■ Wäre Rudi Dutschke heute ein völkischer Nationalist?
: Der Nationalbolschewist

Es ist ein Abgang, der traurig macht. Bernd Rabehl, der einstige Weggefährte des heute vor 29 Jahren gestorbenen Rudi Dutschke, hat die Schwelle des Nationalismus endgültig überschritten. Seine Rede über die nationalrevolutionären Ansätze von 1968 und die heutige Lage der Deutschen ist keine „heimliche Dialektik von Internationalismus und Nationalismus“ mehr, wie es Kraushaar 1992 zurückhaltend beschrieb.

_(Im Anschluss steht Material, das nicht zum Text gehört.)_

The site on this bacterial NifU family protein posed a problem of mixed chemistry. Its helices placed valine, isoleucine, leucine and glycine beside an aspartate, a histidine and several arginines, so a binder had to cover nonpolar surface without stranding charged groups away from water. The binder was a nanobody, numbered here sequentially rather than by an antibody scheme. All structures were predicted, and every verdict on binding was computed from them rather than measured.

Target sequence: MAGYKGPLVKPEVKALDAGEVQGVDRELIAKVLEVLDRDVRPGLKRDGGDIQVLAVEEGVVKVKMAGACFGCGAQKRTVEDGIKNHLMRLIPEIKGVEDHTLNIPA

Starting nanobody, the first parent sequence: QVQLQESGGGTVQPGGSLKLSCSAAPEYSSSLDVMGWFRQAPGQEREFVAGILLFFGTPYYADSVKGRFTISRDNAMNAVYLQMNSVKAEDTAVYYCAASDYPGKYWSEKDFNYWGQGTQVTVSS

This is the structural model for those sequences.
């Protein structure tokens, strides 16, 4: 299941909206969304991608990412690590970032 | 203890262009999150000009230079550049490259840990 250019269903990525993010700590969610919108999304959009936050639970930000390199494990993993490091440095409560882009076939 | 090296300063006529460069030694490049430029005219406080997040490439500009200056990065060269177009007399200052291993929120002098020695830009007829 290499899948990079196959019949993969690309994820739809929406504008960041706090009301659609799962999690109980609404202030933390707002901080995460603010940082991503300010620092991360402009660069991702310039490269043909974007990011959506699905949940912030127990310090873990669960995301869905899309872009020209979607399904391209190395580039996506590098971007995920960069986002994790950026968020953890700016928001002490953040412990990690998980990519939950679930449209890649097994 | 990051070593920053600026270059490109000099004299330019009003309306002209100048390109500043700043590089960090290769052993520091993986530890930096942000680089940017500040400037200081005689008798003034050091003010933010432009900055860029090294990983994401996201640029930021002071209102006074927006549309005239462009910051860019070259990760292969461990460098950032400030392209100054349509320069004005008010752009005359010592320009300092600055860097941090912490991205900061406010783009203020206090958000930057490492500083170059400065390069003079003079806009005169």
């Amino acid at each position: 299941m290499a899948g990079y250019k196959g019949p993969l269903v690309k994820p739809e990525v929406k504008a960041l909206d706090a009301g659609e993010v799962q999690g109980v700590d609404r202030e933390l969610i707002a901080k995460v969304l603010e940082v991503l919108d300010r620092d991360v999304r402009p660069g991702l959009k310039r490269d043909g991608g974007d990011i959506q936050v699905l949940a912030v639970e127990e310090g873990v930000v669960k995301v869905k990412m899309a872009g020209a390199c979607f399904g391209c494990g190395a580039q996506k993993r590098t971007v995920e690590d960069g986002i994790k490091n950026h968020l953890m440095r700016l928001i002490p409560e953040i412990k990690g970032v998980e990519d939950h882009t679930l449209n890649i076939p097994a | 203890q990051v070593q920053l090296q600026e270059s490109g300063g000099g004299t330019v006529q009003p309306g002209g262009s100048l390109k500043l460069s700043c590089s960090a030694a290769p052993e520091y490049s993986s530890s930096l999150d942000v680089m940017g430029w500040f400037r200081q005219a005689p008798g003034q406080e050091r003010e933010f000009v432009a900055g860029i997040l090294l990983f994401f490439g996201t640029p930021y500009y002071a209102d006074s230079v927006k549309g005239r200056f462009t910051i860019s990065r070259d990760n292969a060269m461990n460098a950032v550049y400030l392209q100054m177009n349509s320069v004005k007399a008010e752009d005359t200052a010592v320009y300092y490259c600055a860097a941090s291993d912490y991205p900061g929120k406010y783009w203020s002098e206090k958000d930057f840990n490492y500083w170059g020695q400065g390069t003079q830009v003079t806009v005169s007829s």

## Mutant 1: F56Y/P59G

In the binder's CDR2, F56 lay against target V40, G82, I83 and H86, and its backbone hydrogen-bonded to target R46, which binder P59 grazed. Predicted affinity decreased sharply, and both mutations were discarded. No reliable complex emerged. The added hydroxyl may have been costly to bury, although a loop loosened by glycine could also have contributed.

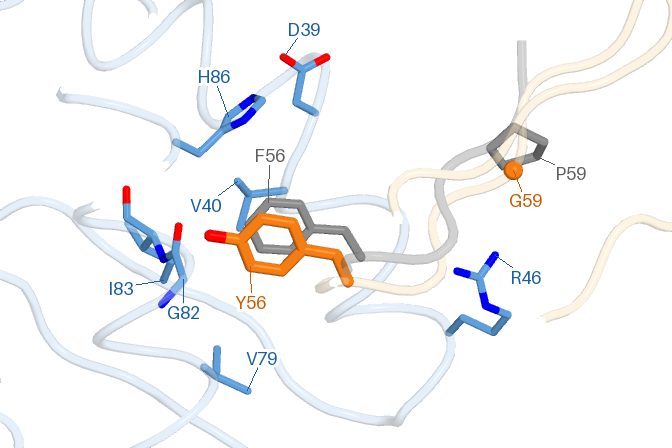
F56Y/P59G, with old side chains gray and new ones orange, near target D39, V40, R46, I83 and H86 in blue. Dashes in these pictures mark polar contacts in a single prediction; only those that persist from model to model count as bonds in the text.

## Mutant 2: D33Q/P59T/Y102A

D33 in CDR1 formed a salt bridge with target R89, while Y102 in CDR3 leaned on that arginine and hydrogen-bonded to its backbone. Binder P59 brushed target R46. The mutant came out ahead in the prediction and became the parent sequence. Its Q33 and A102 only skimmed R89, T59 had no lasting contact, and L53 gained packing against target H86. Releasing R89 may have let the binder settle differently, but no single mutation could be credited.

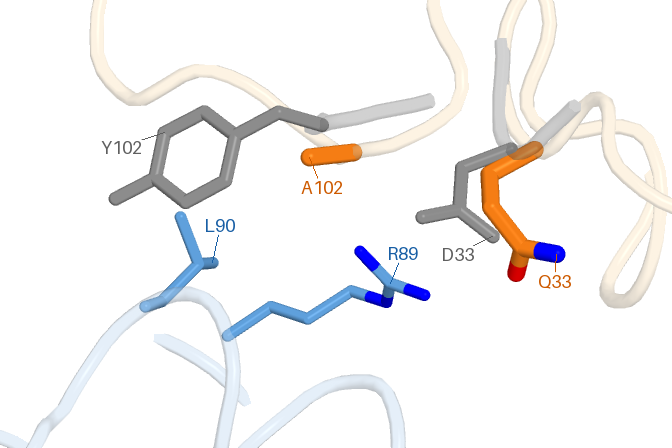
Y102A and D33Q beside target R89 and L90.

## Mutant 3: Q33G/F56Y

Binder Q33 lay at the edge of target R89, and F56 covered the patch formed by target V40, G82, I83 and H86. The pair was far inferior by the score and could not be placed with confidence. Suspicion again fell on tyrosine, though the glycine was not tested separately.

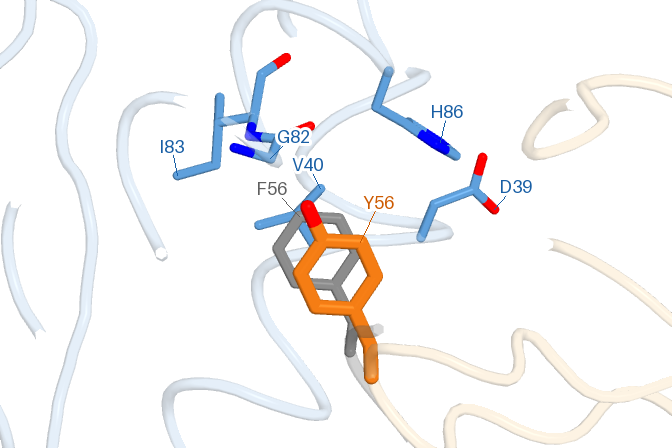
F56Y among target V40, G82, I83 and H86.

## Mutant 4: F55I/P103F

Hier geht es um völkischen Nationalismus, wie er auch in nationalbolschewistisch-antiwestlich gestimmten Rentnerklubs der SED anzutreffen ist. Rabehl verfällt in den Duktus eines konservativen Revolutionärs, der sein „Volk“ wachrütteln will, das angeblich beherrscht ist durch amerikanisch ferngesteuerte Eliten und „keinerlei Kultur oder Identität“ mehr besitzt.

Rabehls Analyse lautet: Die Bundesregierungen haben vor den Flüchtlingsströmen und den in ihrem Schutz operierenden terroristischen „Partisanenformationen“ kapituliert. Die „Überfremdung“ vollendet das durch amerikanische Umerziehung begonnene Werk der Auflösung deutscher Kultur. Fischer und Scharping stellen nun „deutsches Kanonenfutter“ für das Zeitalter ethnisch bestimmter Kriege bereit. Eine Debatte zu „Überfremdung“ und „Auflösung nationaler Kultur“ wird von „Antifa-Linken“ im Bündnis mit „bestimmten“ Medien im In- und Ausland blockiert. Die „deutsche Kulturintelligenz“ wird „in die Schuldfrage der Verbrechen im Zweiten Weltkrieg“ eingebunden und dadurch paralysiert.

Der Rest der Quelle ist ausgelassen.